[Start of Attachment]

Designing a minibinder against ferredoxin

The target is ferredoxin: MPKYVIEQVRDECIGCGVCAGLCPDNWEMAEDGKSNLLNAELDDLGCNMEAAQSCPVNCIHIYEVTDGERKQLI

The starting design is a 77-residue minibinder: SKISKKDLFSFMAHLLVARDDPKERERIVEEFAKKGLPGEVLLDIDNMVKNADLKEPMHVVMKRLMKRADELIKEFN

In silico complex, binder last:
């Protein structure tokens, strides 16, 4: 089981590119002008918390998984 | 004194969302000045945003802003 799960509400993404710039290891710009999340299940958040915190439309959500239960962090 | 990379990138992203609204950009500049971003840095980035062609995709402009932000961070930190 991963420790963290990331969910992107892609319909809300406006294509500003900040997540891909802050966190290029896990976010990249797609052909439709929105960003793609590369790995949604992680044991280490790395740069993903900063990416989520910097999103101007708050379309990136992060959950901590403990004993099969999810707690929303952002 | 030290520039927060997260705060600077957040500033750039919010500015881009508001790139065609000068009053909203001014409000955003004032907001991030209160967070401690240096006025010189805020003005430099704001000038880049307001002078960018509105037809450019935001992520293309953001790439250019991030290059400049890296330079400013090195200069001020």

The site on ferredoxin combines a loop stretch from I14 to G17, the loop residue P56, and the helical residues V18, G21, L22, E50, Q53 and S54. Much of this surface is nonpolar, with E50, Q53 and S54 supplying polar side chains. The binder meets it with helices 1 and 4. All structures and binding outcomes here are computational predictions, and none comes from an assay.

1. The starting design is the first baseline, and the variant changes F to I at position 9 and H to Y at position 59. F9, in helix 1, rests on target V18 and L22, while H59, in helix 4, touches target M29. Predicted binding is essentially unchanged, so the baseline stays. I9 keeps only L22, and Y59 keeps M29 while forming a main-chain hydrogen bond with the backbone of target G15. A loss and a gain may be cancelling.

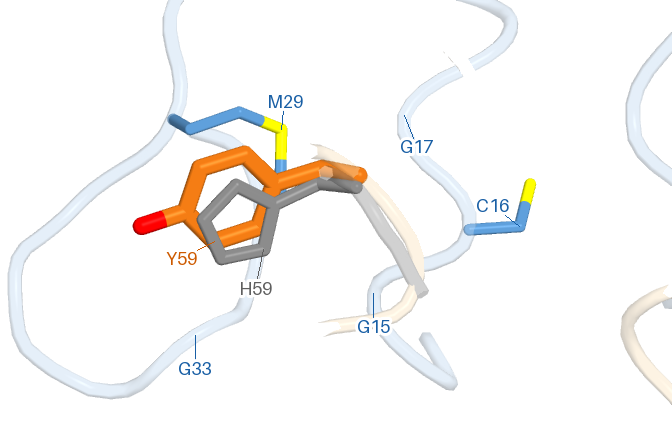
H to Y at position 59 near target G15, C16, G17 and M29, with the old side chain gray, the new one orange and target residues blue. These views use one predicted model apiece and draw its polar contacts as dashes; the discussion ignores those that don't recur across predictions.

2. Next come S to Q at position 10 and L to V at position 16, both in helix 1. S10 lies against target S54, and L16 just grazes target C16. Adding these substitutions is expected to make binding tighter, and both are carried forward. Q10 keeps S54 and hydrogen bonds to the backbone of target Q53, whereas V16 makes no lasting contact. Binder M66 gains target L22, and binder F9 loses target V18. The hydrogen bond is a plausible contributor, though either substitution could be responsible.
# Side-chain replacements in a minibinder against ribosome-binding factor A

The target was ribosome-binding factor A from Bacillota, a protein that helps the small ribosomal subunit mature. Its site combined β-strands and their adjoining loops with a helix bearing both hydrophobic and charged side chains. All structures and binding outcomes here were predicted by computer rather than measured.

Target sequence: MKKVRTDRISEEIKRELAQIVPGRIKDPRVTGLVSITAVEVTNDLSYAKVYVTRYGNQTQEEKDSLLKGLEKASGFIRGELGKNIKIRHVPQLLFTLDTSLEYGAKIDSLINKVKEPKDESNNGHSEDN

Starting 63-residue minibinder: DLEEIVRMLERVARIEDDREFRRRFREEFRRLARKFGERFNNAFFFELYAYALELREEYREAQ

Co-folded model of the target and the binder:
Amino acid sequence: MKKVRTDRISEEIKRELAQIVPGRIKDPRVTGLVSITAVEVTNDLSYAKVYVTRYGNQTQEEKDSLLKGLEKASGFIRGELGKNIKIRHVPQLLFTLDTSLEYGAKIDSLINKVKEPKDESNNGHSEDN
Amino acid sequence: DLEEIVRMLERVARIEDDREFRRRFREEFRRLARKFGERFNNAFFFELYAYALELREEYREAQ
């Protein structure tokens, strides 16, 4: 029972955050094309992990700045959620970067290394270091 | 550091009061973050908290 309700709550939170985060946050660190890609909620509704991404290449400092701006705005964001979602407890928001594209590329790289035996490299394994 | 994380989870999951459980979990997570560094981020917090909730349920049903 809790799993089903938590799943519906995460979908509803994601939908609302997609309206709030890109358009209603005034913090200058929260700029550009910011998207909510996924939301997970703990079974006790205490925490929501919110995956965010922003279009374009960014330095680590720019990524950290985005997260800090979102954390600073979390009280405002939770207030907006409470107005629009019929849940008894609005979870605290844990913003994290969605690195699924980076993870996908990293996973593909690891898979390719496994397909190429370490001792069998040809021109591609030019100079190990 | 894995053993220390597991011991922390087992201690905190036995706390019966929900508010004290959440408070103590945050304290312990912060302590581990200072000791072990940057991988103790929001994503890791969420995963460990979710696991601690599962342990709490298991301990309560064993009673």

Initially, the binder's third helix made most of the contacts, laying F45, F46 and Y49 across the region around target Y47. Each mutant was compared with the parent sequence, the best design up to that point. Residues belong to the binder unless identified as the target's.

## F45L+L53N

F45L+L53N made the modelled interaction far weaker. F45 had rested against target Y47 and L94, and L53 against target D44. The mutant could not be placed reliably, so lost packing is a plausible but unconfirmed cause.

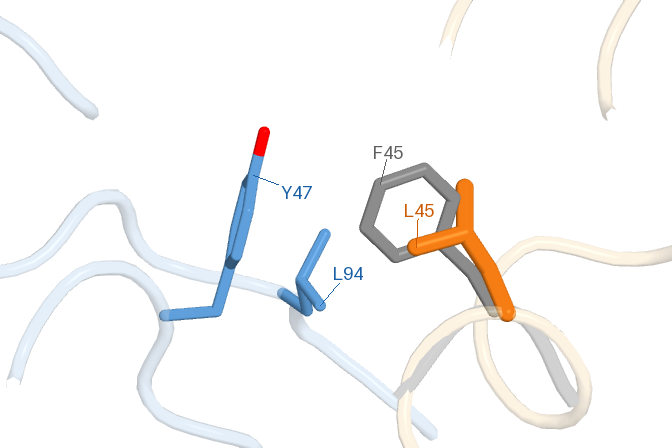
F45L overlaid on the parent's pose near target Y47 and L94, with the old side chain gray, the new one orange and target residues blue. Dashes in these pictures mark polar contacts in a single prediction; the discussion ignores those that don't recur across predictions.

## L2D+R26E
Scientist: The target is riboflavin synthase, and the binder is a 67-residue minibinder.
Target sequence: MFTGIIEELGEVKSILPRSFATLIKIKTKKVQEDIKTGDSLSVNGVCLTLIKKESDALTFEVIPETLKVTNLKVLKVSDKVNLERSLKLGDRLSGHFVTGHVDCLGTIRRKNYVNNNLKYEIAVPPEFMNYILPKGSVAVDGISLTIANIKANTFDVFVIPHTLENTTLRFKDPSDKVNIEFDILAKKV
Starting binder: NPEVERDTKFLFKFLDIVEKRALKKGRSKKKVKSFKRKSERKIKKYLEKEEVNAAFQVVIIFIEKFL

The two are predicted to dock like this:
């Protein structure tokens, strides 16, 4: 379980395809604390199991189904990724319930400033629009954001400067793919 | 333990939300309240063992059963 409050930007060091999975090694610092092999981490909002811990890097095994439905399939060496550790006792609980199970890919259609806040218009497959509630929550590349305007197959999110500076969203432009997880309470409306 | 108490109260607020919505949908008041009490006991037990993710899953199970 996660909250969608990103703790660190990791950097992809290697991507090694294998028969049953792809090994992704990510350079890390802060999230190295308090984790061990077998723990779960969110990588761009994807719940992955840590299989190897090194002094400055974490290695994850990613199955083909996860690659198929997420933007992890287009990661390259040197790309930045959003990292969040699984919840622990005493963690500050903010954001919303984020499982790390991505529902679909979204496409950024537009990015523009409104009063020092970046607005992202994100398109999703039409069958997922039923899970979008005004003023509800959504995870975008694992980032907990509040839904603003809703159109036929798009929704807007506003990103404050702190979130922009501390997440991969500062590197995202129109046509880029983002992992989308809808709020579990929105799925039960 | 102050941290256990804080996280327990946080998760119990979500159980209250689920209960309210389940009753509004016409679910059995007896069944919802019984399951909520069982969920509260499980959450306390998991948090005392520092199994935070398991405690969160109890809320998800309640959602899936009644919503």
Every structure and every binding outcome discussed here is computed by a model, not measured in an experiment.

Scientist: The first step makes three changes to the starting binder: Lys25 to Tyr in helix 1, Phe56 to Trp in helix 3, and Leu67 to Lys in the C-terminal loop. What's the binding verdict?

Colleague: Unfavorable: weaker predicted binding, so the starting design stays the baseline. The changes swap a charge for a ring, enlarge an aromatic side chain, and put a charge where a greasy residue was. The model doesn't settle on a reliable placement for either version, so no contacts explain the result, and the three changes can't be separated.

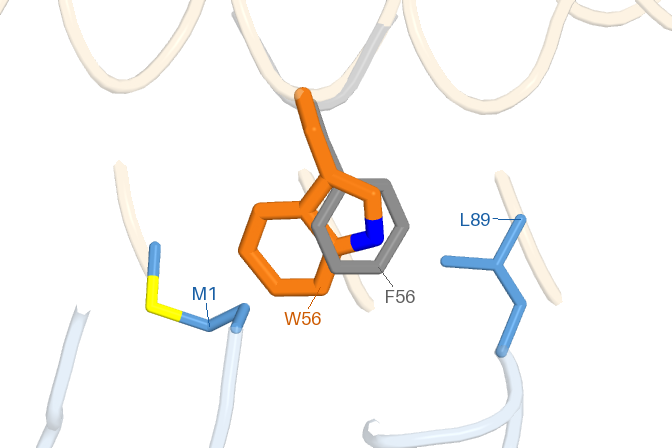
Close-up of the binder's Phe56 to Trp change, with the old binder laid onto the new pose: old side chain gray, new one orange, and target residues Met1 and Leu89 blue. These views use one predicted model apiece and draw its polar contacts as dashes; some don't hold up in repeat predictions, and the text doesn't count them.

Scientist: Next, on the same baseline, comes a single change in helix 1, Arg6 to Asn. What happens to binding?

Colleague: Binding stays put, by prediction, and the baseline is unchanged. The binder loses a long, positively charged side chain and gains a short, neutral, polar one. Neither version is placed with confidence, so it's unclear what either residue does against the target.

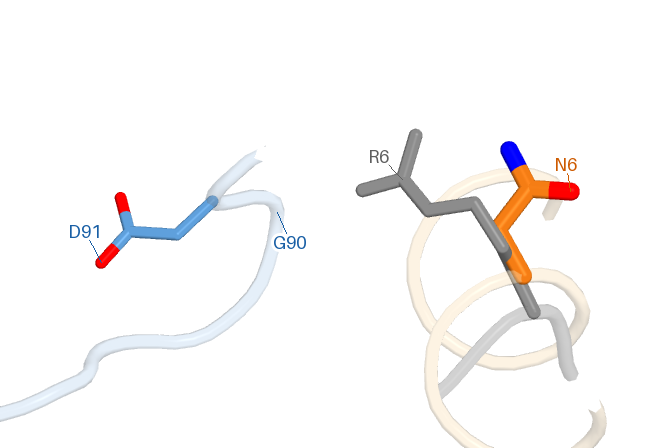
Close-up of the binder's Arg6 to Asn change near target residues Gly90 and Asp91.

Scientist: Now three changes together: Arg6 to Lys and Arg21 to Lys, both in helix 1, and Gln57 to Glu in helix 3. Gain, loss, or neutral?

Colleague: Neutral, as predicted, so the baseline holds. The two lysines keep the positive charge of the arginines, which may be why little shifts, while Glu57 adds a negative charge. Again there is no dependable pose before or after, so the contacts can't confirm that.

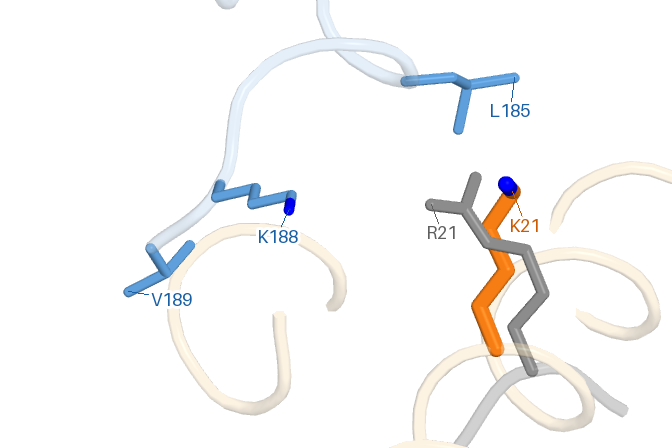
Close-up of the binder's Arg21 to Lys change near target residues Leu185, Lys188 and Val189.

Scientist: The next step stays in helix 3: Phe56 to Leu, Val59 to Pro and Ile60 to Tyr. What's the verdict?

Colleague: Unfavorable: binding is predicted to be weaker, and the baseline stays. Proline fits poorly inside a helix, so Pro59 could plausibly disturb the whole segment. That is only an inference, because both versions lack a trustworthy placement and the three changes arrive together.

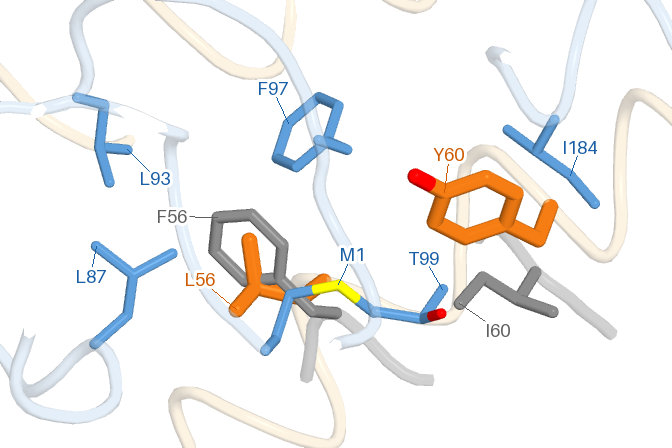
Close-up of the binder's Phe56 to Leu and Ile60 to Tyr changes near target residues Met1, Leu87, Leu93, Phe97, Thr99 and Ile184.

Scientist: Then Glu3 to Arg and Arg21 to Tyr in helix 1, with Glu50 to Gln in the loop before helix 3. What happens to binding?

[End of Attachment]

Task =
Using the records above, set down exactly the lines from the one with "Initially, the binder's" through the one with "## F45L+L53N", inclusive, and nothing more.

Expected answer =
Initially, the binder's third helix made most of the contacts, laying F45, F46 and Y49 across the region around target Y47. Each mutant was compared with the parent sequence, the best design up to that point. Residues belong to the binder unless identified as the target's.

## F45L+L53N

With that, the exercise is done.